We spoke for about half an hour. I learned that he had sight and hearing until he was about 13 years old. He lost those abilities in an auto accident. I also learned that he wasn’t there to find out what Goodwill could do for him- he was there looking for a job. He asked that I give him a tour of our facility’s production area. He held my left arm with his right hand and held his cane in his left hand as I gave a blind man a sight-seeing tour. We stopped at several stations in the production area as I described what was happening at each spot. Although he has severe sensory and neurological issues, his intellect is keen, his body fit, and his determination was evident. He would touch some of the items and feel his way around the tote bins and production tables as he was trying to determine how he could do the work. He kept telling me that he does not let his problems ever stop him. He had a work history before moving back to our town and was proud that he is a hard worker. After the tour I filled out a Job Application for him and took him back to where the Special Mobility bus would pick him up. I told him I wanted to shake hands and he said he did too. If it is possible to physically feel the emotions of determination and courage (in the face of adversity)- I think I did in that handshake.

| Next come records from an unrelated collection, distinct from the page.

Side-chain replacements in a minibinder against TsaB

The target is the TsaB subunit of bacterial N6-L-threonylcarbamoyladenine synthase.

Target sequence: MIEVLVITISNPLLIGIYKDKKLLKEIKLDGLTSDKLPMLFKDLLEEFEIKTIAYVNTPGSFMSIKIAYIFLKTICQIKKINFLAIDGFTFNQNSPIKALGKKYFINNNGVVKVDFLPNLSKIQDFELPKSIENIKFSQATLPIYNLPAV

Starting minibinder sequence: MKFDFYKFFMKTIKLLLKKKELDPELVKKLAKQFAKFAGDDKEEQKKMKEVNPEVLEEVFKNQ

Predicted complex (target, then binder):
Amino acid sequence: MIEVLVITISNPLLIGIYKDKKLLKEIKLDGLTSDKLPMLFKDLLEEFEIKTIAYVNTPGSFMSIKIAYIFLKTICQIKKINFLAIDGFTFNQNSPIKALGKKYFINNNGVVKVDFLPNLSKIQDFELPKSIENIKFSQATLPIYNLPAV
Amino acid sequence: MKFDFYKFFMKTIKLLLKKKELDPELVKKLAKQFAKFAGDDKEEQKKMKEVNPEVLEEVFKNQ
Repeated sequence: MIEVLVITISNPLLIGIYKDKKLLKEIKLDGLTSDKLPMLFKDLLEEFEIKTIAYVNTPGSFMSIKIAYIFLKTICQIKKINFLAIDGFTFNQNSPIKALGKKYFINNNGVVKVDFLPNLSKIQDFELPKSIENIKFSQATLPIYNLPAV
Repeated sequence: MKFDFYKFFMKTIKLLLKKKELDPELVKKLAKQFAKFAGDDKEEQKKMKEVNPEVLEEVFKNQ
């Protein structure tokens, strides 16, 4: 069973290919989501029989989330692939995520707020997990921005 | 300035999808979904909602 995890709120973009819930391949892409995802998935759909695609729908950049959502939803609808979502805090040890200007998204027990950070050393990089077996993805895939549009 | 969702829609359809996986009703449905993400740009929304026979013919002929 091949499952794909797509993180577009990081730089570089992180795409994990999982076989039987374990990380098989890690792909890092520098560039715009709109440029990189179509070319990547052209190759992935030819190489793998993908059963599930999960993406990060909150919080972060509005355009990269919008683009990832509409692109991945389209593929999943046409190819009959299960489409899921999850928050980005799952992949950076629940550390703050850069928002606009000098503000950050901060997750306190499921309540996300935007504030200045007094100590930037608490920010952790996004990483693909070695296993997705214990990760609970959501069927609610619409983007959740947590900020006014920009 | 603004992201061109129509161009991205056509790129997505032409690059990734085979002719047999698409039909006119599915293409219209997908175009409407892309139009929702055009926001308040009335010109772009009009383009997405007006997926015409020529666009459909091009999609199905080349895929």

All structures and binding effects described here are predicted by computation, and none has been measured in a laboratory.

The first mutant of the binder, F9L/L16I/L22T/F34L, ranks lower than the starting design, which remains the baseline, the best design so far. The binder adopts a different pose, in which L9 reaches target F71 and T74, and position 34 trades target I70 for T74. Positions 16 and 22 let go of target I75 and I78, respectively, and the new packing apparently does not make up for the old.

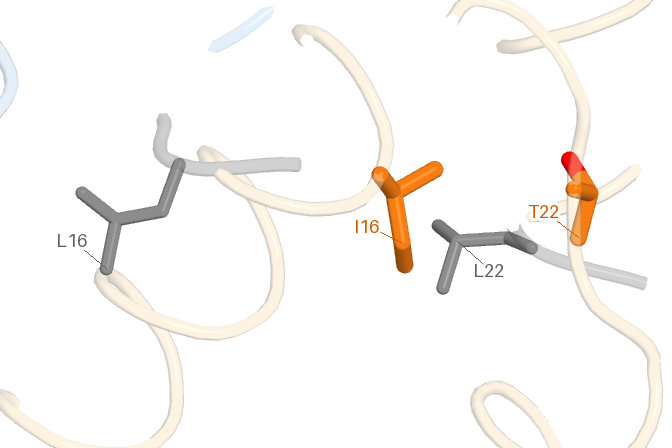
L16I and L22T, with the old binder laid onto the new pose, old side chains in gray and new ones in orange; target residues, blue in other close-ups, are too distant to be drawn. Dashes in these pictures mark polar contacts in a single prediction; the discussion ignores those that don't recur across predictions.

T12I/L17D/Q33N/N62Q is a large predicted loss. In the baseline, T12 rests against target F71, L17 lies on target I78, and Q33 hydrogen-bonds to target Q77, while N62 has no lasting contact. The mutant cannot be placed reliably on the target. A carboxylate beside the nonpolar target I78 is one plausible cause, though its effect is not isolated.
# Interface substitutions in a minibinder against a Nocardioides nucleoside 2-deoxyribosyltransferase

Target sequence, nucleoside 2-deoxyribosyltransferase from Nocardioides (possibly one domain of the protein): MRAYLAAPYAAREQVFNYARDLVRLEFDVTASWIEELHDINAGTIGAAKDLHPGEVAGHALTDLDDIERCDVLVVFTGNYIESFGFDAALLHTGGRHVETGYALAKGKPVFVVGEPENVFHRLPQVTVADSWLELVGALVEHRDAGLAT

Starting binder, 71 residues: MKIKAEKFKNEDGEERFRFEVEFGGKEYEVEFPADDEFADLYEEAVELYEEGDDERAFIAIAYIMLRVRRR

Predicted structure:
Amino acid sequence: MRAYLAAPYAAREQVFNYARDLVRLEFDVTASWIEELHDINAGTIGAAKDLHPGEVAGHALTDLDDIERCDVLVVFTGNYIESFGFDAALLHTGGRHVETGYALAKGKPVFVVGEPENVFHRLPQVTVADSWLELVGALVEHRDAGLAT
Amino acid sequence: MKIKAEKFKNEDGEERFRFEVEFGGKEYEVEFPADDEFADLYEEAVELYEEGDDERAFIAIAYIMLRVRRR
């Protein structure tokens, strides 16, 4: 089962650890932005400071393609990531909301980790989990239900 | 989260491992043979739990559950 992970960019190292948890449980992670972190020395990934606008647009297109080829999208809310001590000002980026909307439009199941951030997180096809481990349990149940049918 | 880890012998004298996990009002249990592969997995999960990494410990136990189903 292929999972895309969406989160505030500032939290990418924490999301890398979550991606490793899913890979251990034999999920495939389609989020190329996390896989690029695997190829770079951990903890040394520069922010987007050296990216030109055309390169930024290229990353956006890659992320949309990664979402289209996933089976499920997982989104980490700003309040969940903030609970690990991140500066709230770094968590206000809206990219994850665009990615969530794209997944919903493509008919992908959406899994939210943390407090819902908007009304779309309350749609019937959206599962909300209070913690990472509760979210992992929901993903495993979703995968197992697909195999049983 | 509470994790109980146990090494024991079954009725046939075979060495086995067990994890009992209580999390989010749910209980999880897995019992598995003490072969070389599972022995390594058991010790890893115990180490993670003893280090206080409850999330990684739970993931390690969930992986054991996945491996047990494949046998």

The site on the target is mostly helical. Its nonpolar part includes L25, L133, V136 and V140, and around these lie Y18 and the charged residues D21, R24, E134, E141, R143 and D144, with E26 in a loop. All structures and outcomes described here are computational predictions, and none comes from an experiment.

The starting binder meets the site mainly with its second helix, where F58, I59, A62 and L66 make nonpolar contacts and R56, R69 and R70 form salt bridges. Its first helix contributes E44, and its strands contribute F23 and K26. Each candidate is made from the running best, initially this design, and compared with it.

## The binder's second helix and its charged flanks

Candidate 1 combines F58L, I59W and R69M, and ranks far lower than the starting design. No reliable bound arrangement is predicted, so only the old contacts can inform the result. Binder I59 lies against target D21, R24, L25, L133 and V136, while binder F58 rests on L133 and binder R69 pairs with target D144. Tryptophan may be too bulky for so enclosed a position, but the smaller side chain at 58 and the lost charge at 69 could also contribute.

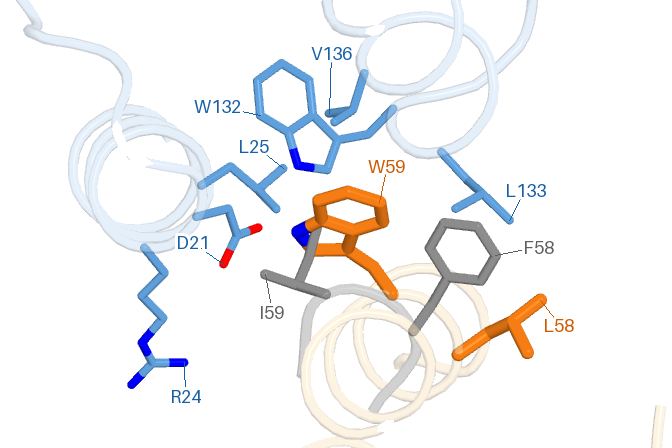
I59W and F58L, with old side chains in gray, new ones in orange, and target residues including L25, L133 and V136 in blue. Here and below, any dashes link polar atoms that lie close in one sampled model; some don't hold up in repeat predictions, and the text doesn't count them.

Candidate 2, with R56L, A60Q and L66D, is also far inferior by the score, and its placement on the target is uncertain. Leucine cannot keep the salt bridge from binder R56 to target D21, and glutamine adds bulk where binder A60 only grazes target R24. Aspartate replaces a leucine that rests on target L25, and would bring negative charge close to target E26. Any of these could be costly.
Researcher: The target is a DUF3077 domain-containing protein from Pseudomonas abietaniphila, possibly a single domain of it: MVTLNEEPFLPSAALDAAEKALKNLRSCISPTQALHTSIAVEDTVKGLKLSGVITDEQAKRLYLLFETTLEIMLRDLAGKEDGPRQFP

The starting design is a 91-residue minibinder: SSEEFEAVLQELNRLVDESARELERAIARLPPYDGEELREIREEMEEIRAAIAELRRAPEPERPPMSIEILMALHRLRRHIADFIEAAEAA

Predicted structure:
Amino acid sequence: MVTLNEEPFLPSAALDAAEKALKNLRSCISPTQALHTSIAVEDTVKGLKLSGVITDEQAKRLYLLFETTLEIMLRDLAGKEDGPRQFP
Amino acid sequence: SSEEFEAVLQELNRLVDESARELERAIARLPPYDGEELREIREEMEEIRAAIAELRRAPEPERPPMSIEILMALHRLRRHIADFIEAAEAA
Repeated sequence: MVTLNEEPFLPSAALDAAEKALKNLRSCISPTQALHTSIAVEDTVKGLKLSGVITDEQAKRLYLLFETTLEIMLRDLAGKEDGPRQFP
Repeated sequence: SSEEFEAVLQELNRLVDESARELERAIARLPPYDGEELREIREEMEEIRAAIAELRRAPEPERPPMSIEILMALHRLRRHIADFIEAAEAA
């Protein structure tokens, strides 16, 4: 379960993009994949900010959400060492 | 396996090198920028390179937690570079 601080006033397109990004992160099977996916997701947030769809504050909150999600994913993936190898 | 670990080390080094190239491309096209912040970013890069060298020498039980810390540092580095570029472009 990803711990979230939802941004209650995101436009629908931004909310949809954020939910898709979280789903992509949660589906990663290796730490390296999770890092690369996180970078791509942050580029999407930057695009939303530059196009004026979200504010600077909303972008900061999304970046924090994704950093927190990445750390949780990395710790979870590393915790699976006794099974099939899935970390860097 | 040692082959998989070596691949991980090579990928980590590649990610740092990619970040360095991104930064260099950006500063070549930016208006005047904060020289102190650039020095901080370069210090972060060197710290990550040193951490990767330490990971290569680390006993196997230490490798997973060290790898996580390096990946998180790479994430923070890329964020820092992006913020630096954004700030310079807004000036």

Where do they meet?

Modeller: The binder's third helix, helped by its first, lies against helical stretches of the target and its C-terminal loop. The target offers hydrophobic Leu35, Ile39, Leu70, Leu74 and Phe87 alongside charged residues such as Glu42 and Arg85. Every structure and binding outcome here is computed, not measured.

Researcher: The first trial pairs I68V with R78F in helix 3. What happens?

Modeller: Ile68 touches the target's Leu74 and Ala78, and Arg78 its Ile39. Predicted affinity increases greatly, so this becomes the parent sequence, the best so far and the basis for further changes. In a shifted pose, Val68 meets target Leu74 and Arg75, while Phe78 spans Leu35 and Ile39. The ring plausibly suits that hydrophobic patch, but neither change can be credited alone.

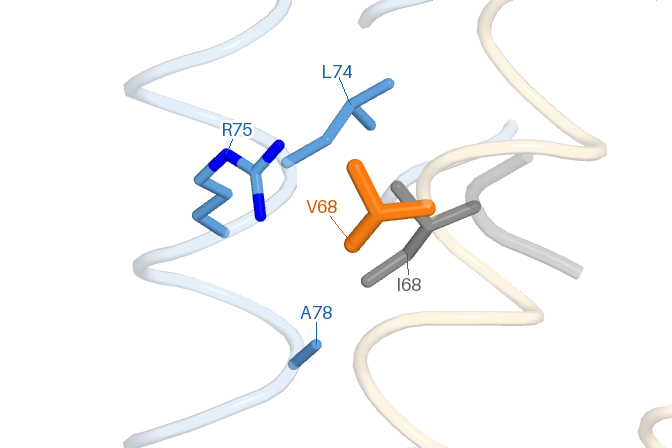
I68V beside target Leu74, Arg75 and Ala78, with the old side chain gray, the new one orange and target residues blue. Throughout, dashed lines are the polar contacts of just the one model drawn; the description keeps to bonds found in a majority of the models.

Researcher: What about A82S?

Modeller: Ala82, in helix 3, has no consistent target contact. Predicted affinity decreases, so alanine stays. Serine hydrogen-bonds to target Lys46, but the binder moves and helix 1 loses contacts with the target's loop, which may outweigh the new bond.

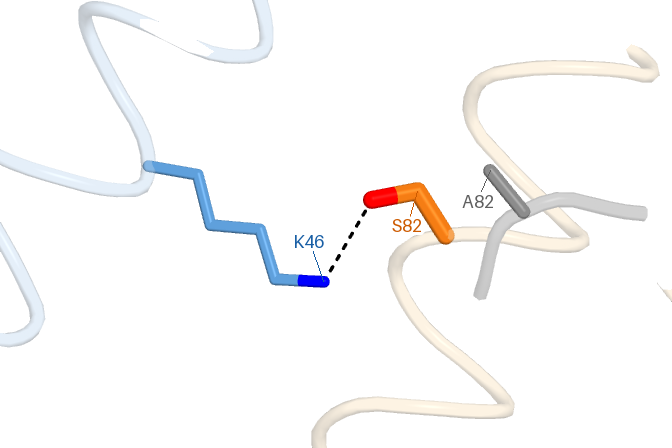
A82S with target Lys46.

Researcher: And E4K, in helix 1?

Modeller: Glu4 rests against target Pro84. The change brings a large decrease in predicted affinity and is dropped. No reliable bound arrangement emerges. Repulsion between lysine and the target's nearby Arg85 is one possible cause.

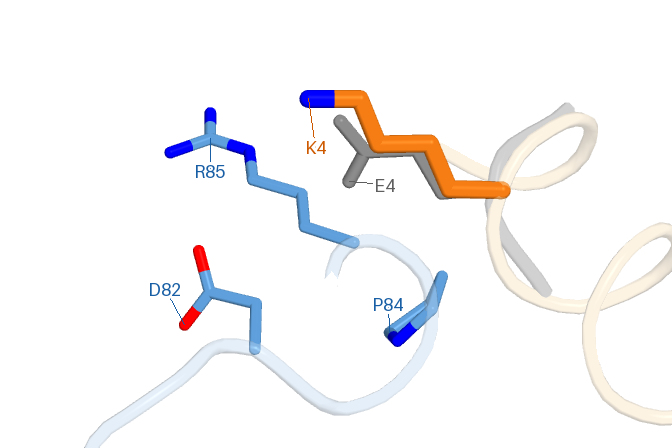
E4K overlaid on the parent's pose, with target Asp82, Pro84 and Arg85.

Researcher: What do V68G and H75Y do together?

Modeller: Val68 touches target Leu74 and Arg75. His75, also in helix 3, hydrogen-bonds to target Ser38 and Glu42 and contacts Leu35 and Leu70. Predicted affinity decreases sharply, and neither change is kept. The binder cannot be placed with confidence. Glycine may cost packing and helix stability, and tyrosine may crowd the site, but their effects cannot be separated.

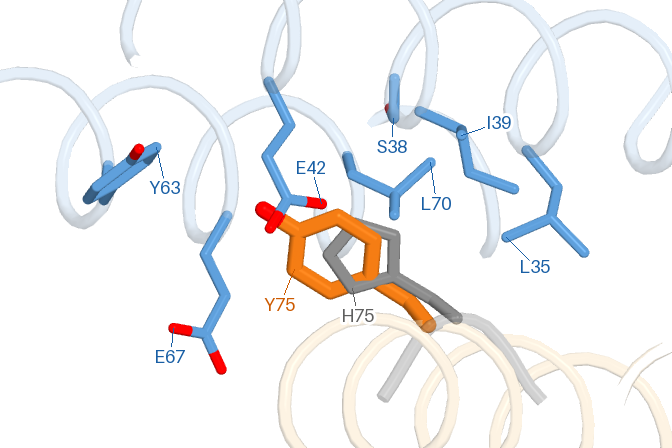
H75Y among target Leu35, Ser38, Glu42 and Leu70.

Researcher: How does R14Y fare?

For all the ugly political rhetoric of this past year; with talk about “urban people” and “takers not makers” and the 47% who don’t take personal responsibility, it’s easy to feel cynical. Then I got meet this young man who has every reason to give up- but doesn’t. This young man wants to contribute in spite of the fact that it takes him three times the effort and trouble just to get somewhere, let alone do the work. He is a guy who makes me feel grateful for all I have and reminds me that the cynics who blame the poor for their troubles are just wrong. This young man could have been the poster child for all those who used race and disadvantage to create divisions in our country, or provide an excuse to promote the idea the privileged among us are the ones in need of favors. The young man I met wasn’t there to get “free stuff” or accept “gifts” from government or anyone else. He was there to find a place to work and contribute anything he could.

The professions some of us in this family have chosen are not the kind that will lead to great wealth- but we knew that at the time. And, I’m not opposed to those who have great financial success- provided their riches don’t blind them to the fact that many in our world will never have all the opportunities that some have, and that we are all in this society together. On this Thanksgiving, I’m personally grateful that my profession and my life gives me the chance to meet people who don’t have many breaks in life, yet still find ways to achieve and inspire. It’s a great feeling and revelation, and not one I would want to selfishly keep to myself. So I suggest and urge anyone who can, to find a way to get to know people who don't have all the advantages we have, and learn more about them. This isn’t about charity- it’s about making a connection with people we normally wouldn’t connect with. If we can all learn to respect the value of all people- charity will take care of itself.

My best wishes for a Happy Thanksgiving to all. Thanks for looking in.